The results for actively managed fixed income funds are even worse than for equities, with 95% of the 1,120 dollar-diversified, euro-diversified, euro short-term and global fixed income funds under analysis underperforming their benchmark over a five-year period. “As a result of the narrower return distribution across fixed income returns, a low cost strategy has the potential for an even greater relative impact. And because a significant majority of funds… underperformed broad-market benchmarks, a low-cost strategy means that an index vehicle again has an edge versus active funds in long-term performance,” the study says.
It also notes that the relative illiquidity of bond markets means that fixed income funds may incur a performance drag that can be attributed to costs. Conducting the same analysis over a rolling 10-year basis produces similar results, Vanguard found.
“Every dollar you spend on costs is a dollar less in return and investment is clearly one place where you do not get what you pay for,” says Sauter.
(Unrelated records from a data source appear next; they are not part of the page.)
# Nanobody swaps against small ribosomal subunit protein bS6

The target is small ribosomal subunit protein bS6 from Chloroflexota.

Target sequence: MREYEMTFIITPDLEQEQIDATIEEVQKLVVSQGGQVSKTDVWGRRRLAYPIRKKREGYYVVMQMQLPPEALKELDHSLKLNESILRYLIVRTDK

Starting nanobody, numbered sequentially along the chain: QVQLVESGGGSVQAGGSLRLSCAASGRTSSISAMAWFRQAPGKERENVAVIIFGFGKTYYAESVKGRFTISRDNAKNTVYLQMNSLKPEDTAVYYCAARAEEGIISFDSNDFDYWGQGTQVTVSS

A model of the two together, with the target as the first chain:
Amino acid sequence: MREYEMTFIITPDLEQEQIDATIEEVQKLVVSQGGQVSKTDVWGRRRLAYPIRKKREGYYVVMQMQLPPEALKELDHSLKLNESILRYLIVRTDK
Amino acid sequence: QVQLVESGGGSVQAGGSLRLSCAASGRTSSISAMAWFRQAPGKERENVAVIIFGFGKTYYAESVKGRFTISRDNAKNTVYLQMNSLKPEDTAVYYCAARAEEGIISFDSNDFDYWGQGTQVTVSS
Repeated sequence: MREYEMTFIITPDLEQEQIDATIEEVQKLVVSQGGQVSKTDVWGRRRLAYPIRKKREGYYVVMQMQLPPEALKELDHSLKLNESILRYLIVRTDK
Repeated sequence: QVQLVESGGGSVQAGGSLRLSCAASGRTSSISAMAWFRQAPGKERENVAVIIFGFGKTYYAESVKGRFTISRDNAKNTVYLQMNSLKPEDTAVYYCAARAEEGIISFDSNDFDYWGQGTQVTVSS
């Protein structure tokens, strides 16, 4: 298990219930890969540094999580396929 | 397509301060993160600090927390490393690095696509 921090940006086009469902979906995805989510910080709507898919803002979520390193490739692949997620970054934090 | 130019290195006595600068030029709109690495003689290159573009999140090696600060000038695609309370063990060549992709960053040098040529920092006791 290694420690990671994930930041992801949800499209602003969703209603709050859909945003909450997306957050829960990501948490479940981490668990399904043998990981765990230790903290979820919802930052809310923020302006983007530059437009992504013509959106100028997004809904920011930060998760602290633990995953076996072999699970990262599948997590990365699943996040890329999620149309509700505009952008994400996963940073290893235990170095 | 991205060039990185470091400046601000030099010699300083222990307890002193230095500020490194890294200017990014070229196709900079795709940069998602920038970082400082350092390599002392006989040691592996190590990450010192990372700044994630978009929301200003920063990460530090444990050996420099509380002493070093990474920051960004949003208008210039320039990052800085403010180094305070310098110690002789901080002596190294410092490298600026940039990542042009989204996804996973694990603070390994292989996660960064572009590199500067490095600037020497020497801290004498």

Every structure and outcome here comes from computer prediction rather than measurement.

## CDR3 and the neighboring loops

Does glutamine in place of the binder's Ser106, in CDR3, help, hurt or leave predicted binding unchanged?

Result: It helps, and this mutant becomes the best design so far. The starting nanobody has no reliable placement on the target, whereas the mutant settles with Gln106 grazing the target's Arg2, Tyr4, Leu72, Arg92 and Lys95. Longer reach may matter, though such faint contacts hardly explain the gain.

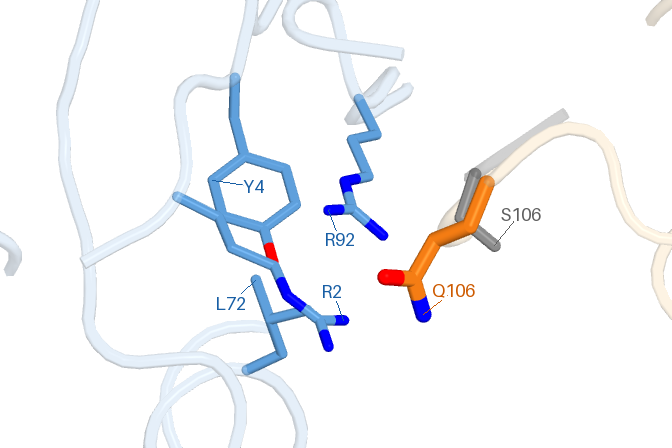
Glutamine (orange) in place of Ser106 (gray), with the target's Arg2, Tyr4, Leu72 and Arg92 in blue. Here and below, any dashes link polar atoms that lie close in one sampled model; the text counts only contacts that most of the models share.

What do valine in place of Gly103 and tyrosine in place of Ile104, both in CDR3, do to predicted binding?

*The Case for Indexing; European and Offshore-Domiciled Funds, Vanguard, Christopher B Philips and Sarah Floyd Gus Sauter is CIO and a managing director of Vanguard, and as such is responsible for some $600bn (€389.1bn) managed by the firm’s fixed income and quantitative equity groups. He is a member of the equity markets committee of the Investment Company Institute, of the Council of the Graduate School of Business of the University of Chicago, and is on the advisory board of the Journal of Investment Management Conference Series. He is a former member of the Institutional Traders Advisory Committee of the New York Stock Exchange and the NASDAQ Quality of Markets Committee. Sauter has also served on the trading committee of the Securities Industry Association and the AIMR Best Execution Task Force. Before moving to Vanguard’s Valley Forge, Pennsylvania, offices in 1987, he previously worked for First National Bank of Ohio. He holds an AB in economics and an MBA in finance.